* _Task description_: For the data below, transcribe the part that opens with the line containing "Met12 kept the" and closes with the line containing "Aspartate in place of Phe13 returned, now", exactly and with no pictures.

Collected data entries
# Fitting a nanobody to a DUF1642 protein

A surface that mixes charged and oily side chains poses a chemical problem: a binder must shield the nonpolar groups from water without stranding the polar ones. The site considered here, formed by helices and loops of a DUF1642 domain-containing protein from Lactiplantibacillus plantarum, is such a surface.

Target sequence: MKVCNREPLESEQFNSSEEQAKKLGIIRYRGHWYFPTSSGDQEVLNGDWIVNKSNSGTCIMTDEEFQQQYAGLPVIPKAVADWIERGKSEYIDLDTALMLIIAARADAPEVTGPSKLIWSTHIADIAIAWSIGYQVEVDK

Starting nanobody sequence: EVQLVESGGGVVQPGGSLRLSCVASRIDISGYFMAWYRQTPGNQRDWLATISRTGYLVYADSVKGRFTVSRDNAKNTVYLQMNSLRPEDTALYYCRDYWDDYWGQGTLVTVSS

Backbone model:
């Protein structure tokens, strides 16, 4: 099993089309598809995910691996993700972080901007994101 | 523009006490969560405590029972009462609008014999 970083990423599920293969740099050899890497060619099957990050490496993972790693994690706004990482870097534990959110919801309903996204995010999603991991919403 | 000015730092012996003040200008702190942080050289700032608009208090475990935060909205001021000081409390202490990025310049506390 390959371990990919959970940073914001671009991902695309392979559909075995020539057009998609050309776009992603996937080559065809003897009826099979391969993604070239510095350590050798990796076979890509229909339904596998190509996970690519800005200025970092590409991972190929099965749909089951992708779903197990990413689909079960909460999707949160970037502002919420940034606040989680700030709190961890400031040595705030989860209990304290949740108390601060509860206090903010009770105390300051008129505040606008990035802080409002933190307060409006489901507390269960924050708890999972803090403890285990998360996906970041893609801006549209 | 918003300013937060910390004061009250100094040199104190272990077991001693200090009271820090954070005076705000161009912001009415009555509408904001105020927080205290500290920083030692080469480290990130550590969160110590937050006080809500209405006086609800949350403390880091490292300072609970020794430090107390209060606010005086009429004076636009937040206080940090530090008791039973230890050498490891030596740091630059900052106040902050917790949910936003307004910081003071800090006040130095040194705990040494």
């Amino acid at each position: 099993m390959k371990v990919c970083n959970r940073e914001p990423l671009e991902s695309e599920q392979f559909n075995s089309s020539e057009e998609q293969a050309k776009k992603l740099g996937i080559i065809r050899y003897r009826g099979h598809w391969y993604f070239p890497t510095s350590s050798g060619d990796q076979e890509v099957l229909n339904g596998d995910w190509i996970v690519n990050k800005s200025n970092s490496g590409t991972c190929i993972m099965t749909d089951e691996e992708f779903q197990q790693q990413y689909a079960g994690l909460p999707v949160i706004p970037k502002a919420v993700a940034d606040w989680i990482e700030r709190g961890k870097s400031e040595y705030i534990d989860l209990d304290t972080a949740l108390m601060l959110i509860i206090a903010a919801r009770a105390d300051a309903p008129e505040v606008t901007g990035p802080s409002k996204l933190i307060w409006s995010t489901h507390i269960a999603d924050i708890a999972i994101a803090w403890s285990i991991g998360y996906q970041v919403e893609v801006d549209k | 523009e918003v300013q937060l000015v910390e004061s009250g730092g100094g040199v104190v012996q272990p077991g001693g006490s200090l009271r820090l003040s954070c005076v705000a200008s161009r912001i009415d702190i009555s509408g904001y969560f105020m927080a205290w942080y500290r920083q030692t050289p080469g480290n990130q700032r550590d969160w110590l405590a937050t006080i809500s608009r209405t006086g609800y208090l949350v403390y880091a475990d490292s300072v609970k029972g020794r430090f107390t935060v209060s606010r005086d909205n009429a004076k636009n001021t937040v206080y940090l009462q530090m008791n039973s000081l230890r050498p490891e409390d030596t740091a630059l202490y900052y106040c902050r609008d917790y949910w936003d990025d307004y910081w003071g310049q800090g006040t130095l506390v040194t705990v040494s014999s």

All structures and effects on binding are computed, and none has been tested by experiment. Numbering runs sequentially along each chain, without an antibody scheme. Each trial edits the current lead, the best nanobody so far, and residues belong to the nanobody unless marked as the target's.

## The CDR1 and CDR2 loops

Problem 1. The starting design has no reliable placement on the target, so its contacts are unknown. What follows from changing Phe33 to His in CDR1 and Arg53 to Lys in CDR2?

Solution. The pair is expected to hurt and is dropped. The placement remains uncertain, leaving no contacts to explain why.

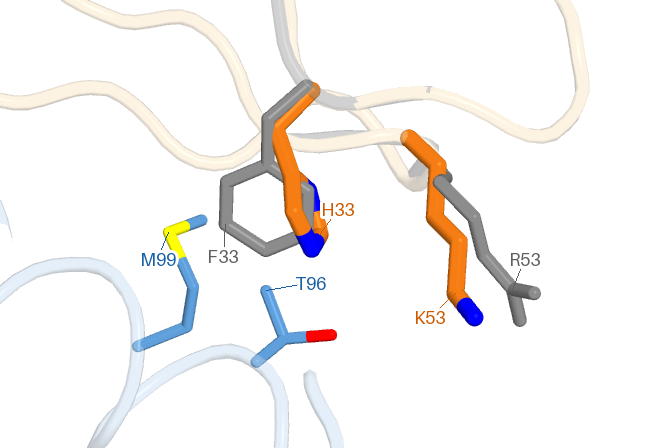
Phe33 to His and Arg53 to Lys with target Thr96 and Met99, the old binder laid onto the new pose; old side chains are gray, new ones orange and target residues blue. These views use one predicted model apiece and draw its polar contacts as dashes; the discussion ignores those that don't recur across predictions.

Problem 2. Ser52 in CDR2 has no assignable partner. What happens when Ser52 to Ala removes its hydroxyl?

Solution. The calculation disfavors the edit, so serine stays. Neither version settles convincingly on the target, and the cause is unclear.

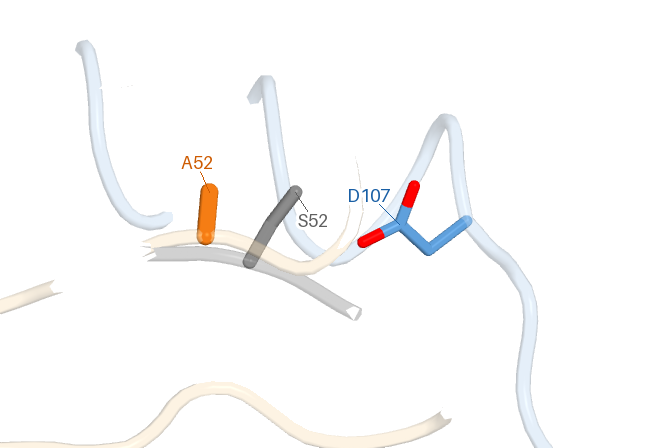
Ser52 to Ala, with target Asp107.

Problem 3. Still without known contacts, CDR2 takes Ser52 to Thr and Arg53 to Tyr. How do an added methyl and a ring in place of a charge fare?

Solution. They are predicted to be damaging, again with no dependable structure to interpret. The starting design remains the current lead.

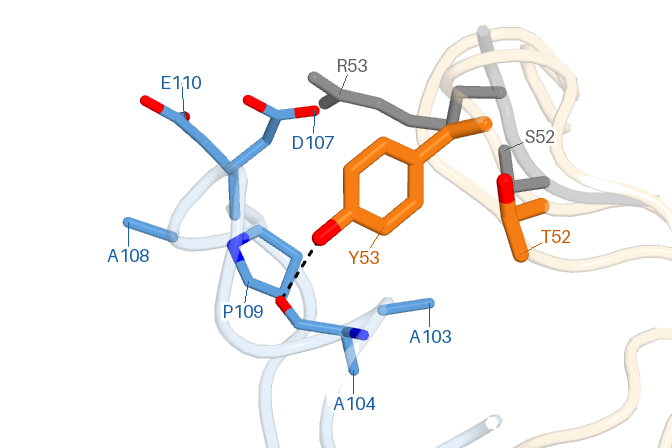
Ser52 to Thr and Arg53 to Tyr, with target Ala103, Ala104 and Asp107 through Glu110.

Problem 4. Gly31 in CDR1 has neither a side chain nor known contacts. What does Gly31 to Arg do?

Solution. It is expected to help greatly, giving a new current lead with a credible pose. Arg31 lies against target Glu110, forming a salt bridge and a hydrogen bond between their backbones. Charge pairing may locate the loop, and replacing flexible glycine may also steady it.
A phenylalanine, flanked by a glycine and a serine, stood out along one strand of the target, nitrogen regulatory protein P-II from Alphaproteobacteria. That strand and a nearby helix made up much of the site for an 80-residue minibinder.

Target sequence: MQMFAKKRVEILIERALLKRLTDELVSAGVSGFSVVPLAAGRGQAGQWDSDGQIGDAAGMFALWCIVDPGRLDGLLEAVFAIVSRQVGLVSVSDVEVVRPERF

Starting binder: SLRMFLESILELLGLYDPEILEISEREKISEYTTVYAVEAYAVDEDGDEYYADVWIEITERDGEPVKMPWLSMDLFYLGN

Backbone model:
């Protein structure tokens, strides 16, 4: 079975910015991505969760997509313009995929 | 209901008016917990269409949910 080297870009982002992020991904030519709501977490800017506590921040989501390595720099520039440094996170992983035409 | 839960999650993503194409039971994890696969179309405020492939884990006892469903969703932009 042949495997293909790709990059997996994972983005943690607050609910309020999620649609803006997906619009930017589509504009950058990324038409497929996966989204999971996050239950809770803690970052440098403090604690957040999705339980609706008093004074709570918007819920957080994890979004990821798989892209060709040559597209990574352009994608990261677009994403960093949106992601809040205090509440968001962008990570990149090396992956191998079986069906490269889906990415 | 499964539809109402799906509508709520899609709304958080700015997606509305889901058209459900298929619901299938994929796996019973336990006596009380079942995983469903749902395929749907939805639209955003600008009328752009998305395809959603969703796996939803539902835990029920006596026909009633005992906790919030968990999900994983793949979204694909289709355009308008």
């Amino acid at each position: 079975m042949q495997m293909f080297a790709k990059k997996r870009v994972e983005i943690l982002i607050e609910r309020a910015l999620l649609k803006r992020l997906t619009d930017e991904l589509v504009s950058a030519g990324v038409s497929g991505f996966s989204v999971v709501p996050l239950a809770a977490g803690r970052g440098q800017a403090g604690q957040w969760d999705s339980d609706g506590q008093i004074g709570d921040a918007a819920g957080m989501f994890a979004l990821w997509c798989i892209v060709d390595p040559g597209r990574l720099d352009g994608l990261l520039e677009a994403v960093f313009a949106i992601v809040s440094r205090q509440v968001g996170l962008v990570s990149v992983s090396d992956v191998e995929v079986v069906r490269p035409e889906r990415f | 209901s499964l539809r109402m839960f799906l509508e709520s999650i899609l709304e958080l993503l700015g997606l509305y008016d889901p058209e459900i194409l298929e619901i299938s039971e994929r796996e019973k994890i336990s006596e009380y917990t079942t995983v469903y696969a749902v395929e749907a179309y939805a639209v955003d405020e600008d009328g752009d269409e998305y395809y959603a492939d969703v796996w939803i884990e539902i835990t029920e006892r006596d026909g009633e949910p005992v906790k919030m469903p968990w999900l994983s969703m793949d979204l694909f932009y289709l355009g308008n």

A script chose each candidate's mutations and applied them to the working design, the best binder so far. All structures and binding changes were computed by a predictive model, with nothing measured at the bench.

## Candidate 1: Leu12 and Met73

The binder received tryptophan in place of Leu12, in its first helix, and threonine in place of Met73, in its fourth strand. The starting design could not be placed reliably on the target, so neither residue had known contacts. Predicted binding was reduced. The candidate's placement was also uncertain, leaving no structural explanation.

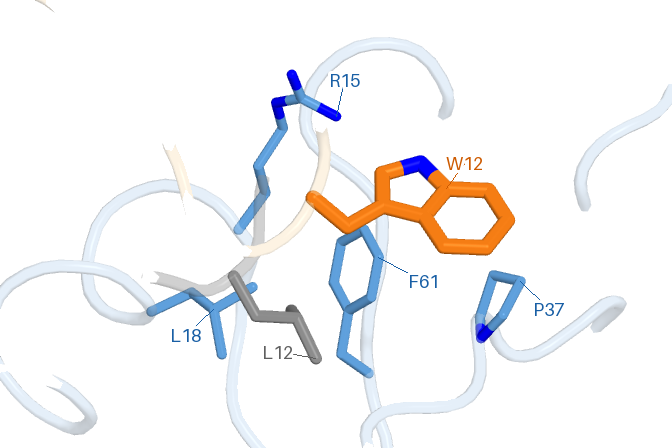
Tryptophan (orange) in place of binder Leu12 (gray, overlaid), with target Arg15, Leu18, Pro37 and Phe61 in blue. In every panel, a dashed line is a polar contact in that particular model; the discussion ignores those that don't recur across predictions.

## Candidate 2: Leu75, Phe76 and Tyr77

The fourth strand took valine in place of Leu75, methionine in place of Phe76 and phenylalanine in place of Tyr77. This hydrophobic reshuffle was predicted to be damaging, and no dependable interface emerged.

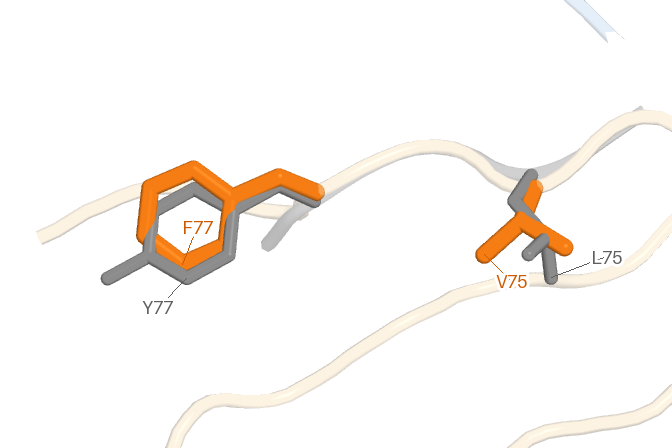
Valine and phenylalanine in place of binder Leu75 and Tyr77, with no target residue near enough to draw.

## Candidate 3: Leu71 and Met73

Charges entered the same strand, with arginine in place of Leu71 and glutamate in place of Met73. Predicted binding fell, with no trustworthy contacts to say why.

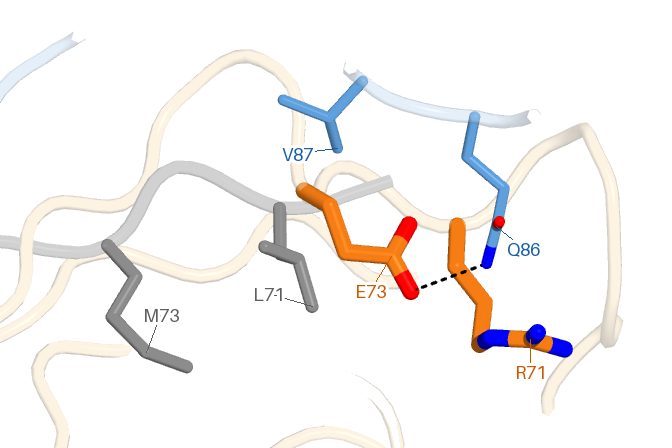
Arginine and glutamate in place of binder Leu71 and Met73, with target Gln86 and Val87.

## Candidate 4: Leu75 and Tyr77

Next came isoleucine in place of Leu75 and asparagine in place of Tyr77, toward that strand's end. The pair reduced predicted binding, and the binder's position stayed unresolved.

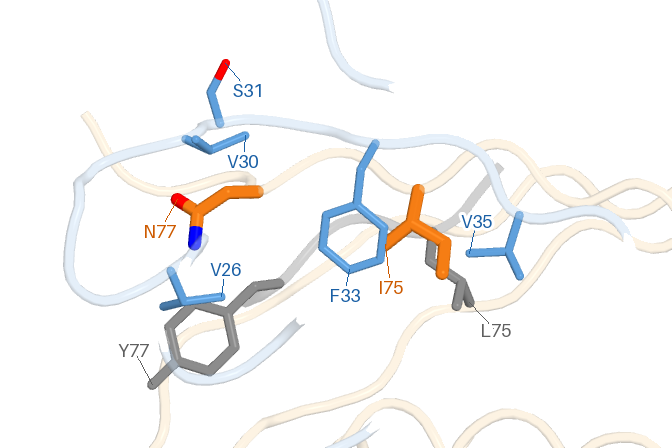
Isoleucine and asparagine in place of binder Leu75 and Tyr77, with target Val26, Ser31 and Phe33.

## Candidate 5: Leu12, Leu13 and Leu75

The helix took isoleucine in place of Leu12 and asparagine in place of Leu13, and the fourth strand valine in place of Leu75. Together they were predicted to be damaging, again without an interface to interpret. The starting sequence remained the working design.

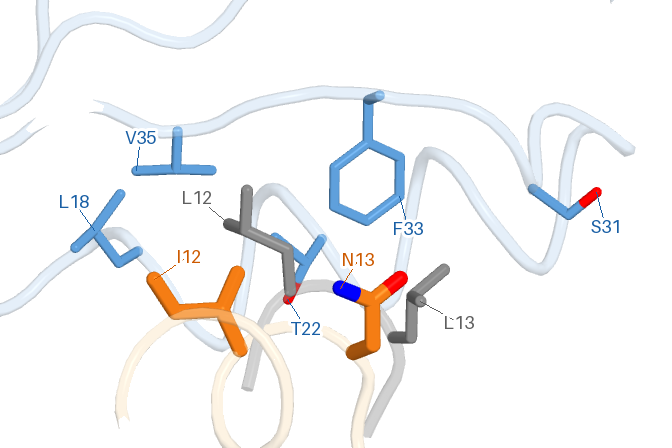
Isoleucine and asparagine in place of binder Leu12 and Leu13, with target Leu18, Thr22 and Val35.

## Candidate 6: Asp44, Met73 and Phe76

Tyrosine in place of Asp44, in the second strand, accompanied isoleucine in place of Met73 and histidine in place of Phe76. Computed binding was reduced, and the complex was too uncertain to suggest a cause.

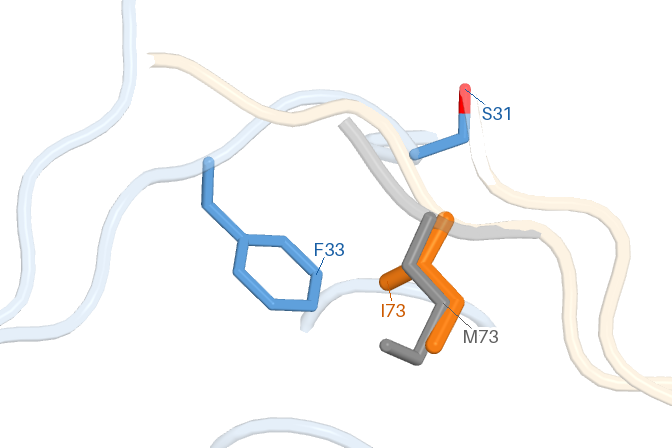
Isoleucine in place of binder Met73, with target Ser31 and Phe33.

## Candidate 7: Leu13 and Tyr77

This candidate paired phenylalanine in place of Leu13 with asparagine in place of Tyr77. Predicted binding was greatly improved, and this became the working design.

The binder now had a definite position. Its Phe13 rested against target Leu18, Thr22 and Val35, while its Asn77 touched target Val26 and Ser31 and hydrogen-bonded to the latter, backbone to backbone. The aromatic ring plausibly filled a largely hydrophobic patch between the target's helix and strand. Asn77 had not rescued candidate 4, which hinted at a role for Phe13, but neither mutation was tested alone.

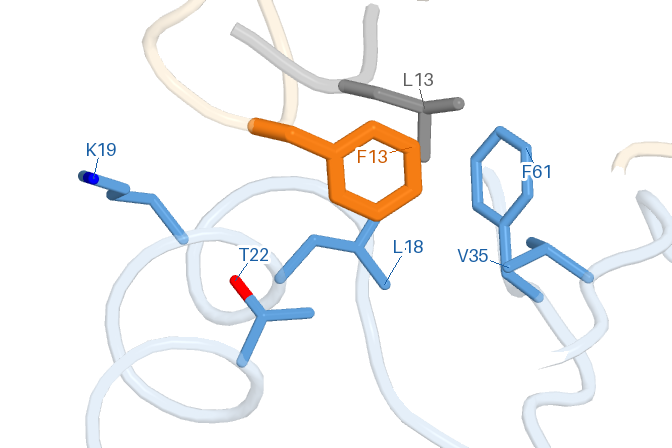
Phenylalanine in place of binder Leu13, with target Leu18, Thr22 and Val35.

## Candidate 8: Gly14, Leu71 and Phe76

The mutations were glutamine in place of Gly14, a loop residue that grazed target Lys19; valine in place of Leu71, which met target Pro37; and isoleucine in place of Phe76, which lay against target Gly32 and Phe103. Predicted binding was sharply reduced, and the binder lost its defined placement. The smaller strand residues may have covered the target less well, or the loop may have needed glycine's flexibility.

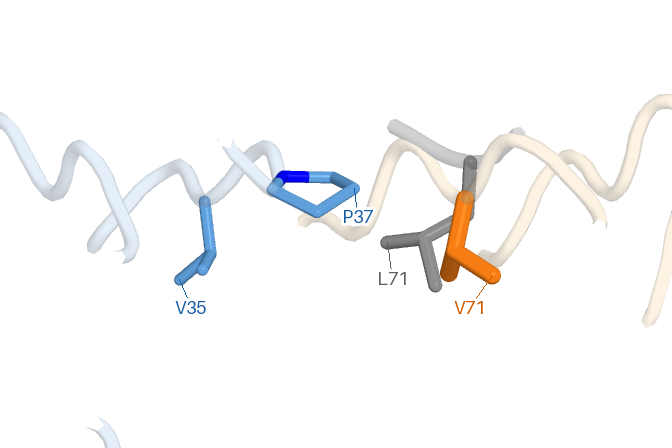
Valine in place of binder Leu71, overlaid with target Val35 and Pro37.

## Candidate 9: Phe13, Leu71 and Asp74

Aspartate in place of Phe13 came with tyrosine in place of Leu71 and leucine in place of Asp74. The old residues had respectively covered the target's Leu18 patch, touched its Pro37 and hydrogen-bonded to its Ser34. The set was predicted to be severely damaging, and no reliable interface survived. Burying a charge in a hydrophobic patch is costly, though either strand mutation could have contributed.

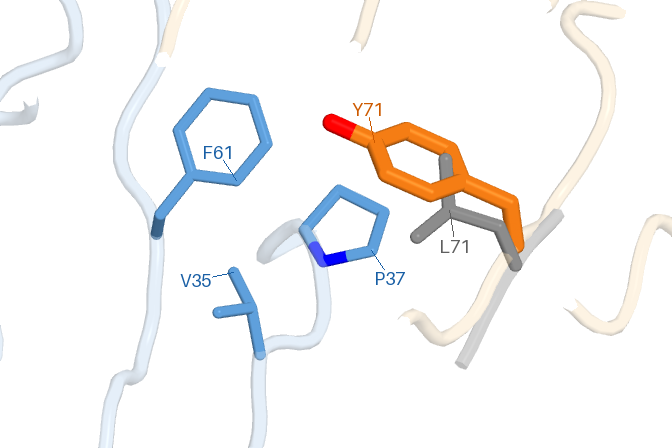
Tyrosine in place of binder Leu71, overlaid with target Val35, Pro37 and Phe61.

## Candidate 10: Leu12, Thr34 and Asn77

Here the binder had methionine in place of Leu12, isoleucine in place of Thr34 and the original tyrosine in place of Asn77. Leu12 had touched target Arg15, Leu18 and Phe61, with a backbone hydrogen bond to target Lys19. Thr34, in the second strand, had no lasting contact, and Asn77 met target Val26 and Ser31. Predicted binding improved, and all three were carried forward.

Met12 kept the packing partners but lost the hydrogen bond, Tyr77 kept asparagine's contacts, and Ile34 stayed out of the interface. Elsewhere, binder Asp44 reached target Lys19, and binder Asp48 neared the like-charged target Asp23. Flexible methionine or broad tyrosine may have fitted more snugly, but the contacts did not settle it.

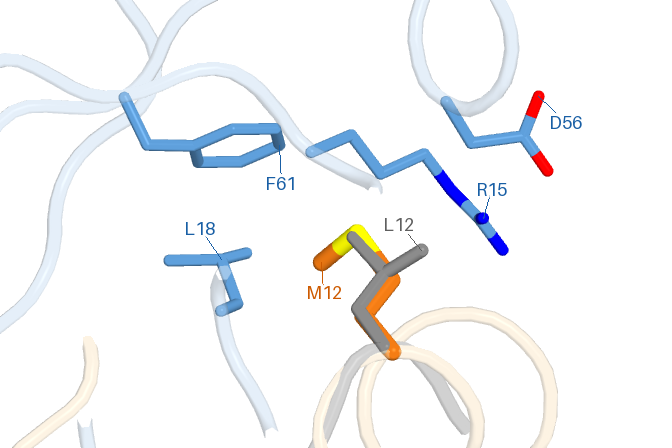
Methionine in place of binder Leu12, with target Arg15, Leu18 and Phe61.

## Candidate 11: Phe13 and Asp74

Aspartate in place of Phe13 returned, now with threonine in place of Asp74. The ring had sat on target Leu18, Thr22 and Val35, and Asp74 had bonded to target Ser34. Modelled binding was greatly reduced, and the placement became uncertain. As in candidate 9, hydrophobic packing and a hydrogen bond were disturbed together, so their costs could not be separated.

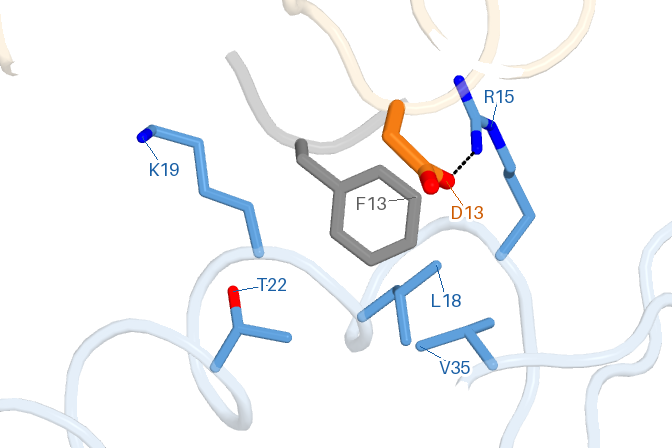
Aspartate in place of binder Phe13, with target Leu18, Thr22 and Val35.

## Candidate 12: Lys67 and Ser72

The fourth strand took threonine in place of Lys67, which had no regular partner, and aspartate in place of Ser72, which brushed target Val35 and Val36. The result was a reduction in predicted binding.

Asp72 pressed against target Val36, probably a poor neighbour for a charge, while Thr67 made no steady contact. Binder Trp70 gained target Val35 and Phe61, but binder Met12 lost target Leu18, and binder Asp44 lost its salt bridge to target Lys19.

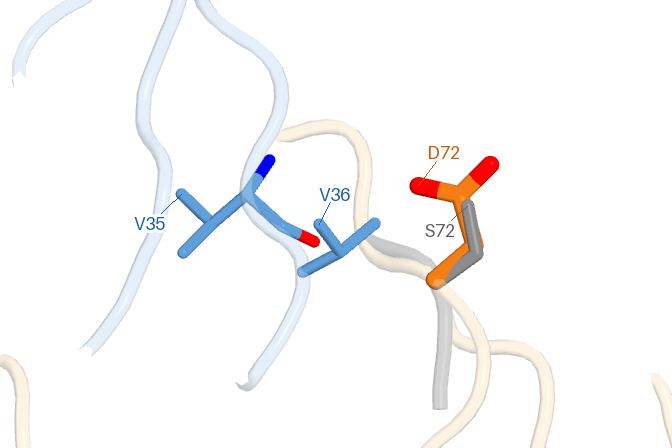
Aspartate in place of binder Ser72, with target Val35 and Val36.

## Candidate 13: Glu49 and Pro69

* _Response below_:
Met12 kept the packing partners but lost the hydrogen bond, Tyr77 kept asparagine's contacts, and Ile34 stayed out of the interface. Elsewhere, binder Asp44 reached target Lys19, and binder Asp48 neared the like-charged target Asp23. Flexible methionine or broad tyrosine may have fitted more snugly, but the contacts did not settle it.

Methionine in place of binder Leu12, with target Arg15, Leu18 and Phe61.

## Candidate 11: Phe13 and Asp74

Aspartate in place of Phe13 returned, now with threonine in place of Asp74. The ring had sat on target Leu18, Thr22 and Val35, and Asp74 had bonded to target Ser34. Modelled binding was greatly reduced, and the placement became uncertain. As in candidate 9, hydrophobic packing and a hydrogen bond were disturbed together, so their costs could not be separated.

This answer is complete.